Task brief:
Look through the lines below and extract any with the word "binding".

Dataset excerpts
-*-

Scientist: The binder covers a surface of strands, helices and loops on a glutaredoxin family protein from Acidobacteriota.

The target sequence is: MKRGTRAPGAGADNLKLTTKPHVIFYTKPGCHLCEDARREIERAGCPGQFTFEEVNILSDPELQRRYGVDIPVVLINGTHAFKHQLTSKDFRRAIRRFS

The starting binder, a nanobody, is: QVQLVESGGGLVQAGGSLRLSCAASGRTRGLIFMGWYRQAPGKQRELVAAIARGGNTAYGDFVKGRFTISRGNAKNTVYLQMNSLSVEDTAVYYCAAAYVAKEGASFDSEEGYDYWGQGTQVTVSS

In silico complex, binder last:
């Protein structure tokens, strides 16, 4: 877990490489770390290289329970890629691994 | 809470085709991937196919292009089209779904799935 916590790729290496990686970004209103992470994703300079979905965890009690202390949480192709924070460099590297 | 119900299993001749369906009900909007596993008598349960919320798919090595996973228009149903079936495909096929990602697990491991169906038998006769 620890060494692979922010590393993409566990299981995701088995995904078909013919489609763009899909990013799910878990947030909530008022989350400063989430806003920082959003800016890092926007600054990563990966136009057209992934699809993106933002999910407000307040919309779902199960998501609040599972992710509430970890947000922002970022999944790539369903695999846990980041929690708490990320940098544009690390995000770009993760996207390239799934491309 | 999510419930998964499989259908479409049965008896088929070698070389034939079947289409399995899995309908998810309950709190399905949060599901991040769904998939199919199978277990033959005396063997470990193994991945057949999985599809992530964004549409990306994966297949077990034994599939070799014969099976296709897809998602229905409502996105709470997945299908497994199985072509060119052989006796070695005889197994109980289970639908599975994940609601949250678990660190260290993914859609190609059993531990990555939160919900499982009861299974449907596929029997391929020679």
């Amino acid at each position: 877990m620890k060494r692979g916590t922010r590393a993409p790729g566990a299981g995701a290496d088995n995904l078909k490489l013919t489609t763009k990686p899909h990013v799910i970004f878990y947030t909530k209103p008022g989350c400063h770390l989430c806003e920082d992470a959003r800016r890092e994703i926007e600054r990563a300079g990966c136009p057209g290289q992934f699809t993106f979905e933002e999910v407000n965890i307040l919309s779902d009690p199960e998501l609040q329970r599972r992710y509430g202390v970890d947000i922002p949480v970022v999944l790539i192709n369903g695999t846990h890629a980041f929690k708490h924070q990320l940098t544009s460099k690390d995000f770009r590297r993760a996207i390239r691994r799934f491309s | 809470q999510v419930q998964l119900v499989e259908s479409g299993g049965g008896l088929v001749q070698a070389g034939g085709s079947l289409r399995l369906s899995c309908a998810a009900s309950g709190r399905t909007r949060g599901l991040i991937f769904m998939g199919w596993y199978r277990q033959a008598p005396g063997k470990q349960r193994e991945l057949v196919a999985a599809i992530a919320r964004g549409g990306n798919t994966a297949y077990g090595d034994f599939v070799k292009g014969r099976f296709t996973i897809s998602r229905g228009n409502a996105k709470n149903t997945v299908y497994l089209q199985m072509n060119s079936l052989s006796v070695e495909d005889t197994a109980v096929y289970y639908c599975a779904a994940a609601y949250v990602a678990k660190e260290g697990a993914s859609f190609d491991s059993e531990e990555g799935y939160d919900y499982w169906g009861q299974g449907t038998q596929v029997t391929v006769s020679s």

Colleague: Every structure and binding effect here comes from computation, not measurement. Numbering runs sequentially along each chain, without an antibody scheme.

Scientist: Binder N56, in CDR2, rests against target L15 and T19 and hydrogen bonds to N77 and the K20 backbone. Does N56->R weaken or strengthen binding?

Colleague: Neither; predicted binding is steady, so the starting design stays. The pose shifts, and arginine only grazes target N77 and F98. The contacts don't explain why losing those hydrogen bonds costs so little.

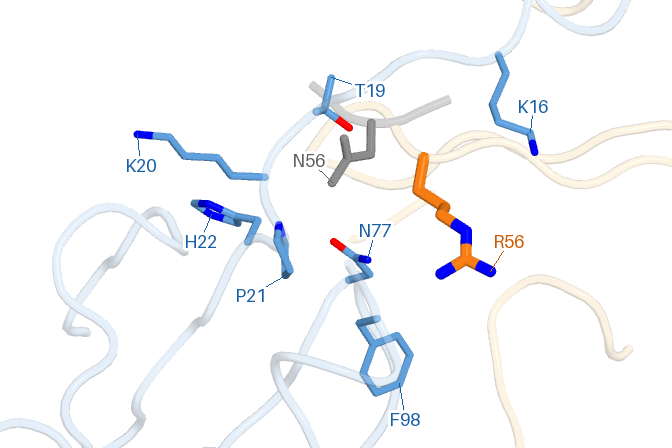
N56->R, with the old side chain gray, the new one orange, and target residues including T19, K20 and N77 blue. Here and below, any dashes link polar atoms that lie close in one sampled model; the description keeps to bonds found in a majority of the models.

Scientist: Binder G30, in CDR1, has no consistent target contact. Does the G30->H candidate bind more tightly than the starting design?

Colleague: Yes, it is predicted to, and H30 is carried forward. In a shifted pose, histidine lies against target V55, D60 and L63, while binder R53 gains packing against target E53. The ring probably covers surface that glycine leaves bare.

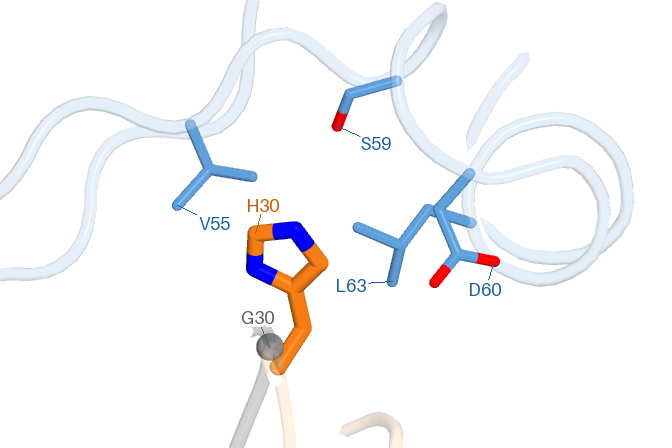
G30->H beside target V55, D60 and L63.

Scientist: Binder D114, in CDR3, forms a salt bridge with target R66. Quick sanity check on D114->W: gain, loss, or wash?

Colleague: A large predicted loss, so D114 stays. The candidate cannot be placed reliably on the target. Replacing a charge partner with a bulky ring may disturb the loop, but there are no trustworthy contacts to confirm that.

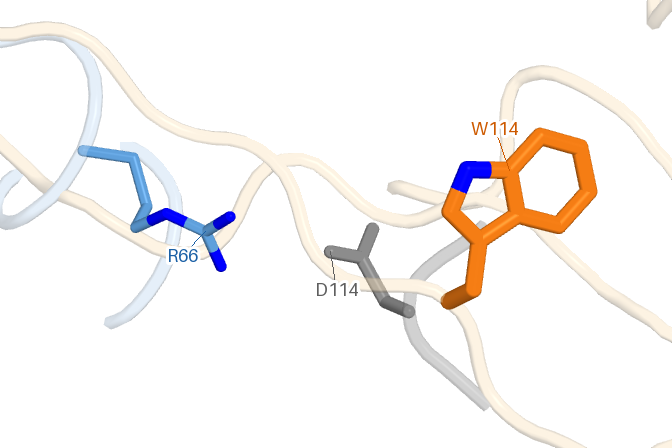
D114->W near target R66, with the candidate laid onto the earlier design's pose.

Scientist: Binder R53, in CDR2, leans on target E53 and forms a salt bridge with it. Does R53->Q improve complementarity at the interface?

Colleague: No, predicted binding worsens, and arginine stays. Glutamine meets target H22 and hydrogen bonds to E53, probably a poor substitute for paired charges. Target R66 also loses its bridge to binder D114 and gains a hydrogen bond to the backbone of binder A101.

-*-

Response box:
Colleague: Every structure and binding effect here comes from computation, not measurement. Numbering runs sequentially along each chain, without an antibody scheme.
Scientist: Binder N56, in CDR2, rests against target L15 and T19 and hydrogen bonds to N77 and the K20 backbone. Does N56->R weaken or strengthen binding?
Colleague: Neither; predicted binding is steady, so the starting design stays. The pose shifts, and arginine only grazes target N77 and F98. The contacts don't explain why losing those hydrogen bonds costs so little.
Colleague: No, predicted binding worsens, and arginine stays. Glutamine meets target H22 and hydrogen bonds to E53, probably a poor substitute for paired charges. Target R66 also loses its bridge to binder D114 and gains a hydrogen bond to the backbone of binder A101.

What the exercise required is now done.